I’m a writer, reader, and creative. I thought by now I’d have things figured out, but I keep coming up with more questions. I think that’s okay. I’m here most mornings pondering ordinary things and the thin places where faith intersects.
  1. Oh, this is funny and sad at the same time. It's terrifying to have that kind of fear. I'm not good in small spaces, so I get this!

  2. This was really great, I seriously blurted out a laugh when I read how you jumped on hubby's shoulders!!

    I sooo get it, as much as I do LOVE water, I have an inexpicable, irrational fear of it too.

    Gripped by fear, and overcoming it?
    Ha, where do I begin mom?

    All I WILL say, is that fear really is a waste of time and energy. Would we rather wake up 20 or so years from now and REALIZE then what we wasted on FEAR, or wouldn't we prefer to wake up 20 years from now and KNOW that we faced every fear we had? It is pointless to hold onto fear of anything. It could happen the way we imagine, it really could, but, in most cases, even if it does, we will figure out how to SURVIVE!!

  3. So funny! But I'm sorry for what you went through in that moment.

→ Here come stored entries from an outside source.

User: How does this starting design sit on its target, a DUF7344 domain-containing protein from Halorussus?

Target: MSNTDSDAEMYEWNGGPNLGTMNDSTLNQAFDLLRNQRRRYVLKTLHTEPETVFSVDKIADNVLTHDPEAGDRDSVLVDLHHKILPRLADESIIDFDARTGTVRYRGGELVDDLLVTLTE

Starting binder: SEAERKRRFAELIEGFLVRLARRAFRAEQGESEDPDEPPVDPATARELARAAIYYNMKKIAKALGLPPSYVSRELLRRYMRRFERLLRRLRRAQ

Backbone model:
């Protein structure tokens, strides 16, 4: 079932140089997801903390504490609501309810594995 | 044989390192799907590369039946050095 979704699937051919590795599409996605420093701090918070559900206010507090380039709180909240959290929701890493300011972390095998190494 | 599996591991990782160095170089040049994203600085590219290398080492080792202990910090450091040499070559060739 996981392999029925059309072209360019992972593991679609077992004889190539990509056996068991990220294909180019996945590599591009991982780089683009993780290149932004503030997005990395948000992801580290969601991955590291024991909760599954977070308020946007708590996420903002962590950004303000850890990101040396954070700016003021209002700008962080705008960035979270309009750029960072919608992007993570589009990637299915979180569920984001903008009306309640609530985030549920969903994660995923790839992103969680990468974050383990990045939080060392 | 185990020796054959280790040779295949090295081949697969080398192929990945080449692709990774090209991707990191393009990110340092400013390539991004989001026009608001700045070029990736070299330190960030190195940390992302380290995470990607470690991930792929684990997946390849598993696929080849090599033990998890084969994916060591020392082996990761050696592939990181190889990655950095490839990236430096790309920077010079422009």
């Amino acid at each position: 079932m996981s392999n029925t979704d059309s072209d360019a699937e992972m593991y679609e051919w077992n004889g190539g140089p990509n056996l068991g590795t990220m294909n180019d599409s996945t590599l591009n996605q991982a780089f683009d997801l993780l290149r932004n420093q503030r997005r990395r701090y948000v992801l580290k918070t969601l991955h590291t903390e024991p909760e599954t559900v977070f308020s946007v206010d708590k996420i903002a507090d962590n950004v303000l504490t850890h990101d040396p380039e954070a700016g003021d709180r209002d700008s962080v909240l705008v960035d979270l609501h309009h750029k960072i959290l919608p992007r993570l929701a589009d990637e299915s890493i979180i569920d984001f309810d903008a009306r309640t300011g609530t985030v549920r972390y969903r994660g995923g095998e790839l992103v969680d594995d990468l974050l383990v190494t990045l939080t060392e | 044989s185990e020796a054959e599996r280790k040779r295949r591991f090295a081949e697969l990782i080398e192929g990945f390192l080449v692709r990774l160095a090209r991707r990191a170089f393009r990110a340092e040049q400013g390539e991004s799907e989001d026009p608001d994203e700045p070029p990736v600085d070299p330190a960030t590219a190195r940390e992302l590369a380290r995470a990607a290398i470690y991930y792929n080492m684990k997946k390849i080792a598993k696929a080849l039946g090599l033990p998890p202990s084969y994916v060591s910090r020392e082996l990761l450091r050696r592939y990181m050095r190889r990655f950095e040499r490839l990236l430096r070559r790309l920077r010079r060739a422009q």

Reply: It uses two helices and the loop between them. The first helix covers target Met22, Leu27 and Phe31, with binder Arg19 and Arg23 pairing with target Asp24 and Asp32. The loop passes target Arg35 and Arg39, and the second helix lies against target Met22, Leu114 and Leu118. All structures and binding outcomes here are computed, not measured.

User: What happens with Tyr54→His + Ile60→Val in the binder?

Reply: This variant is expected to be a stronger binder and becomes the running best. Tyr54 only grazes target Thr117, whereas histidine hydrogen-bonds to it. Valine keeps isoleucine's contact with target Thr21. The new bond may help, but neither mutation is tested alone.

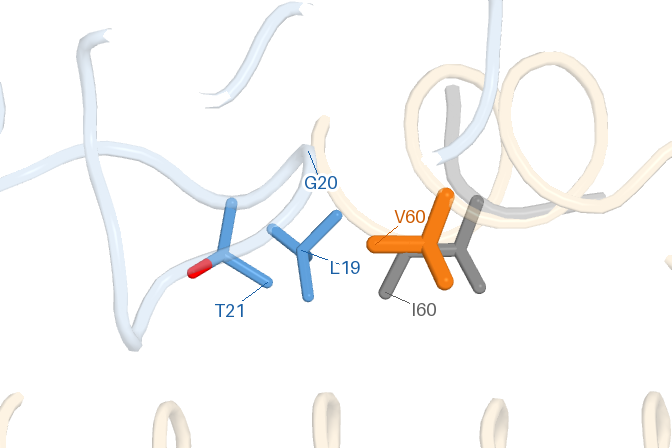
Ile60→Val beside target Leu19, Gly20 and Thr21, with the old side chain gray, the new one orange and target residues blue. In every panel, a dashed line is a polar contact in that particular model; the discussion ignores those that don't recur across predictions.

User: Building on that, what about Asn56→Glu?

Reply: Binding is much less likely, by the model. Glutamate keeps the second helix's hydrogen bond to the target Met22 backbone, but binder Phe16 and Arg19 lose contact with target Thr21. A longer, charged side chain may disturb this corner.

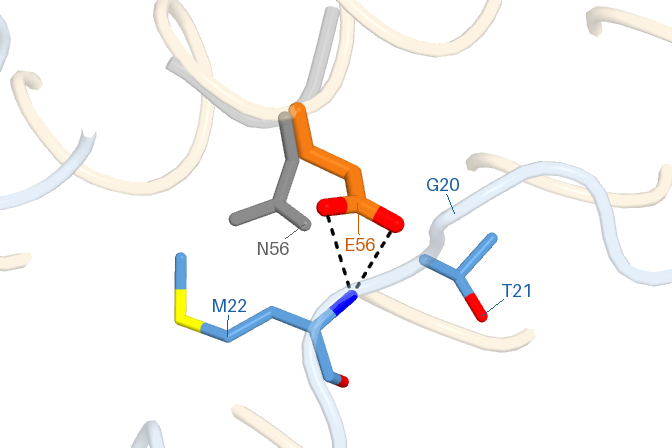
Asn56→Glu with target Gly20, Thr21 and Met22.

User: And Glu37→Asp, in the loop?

    Sometimes I do get overwhelmed, and it's because I overthink and overanalyze. I have to force myself into calm, into realizing no matter what, everything will be okay.

  4. I cured it by getting out of the ocean and not going back. I do much better on the beach. I love looking at the water. Listening to it. But not submerging myself in creature-filled bodies of water (though pools are OK). Heck, I have trouble watching scuba divers in movies. I find myself struggling for breath!

  5. Jill – I get a bit short of breath in small spaces too.
    Laurinda – you are absolutely right. Most of what we worry about will never come to pass.
    Janna – Our mind can get us into this place of panic, but if we STOP we can get ourselves out too. Sounds like you have learned that lesson.
    Becky – give me the beach and a good book any day!

  6. I have claustrophobia, not terribly strong, but enough to identify with what you have written about: unreasoning fear that sends thrills and chills through your body and mind. The one thing I've learned is that it passes, if I am willing to move through it. Nothing stays static when we allow movement. Your hubby did exactly all the right things, don't you think?

  7. I think we all have. I have a fear of loss. I know it comes from losing my mother at age six, but that does nothing to quell the fear of losing my family. The way I cope with it is to take the thought and imagine a big circle surrounding it with a line through it. Then I replace the thought with a calming, or happy one. You always need to replace the thought. After a while it becomes easier and easier. Thanks for sharing such a personal and helpful memory.

  8. DJan, I like what you said about moving through it and not allowing ourselves to stay there. Good thought!

    Nancy, I lost my Mom when she was fifty-five, and one of my biggest fears as I approach that age is not so my dying, as not being here to see my family grow up. The loss of a mother is always traumatic, isn't it. I also liked what you said about replacing the fear with another thought.

  9. I have had that kind of panic is not fun…I almost knocked both my kids over one day when a mouse ran across the floor…I don't like rodent..

  10. Your husband sounds great, and I had to smile. I've never snorkled and think I would do the same thing.

    Fear is hard, especially in the middle of the night. I've read scripture before I go to bed and try to memorize a verse, saying it over and over until I sleep. Blesings**

  11. Deb – I'm so with you there! Mice and I don't mix well at all!

  12. Karen, he is great! **smile**
    Scripture helps me sometimes as well. In fact, I have been known to write out certain ones and post them around the house where I will see them often. Knowing that I am not in charge but I know the One who is, helps a lot!

  13. I pray a lot:)) In the middle of the night, I am known to wake up too and lay there thinking about all the what ifs, It can get really bad, and I try to start praying for everyone I know then.

  14. Terri I pray too; I wonder if that might be part of why we are awake.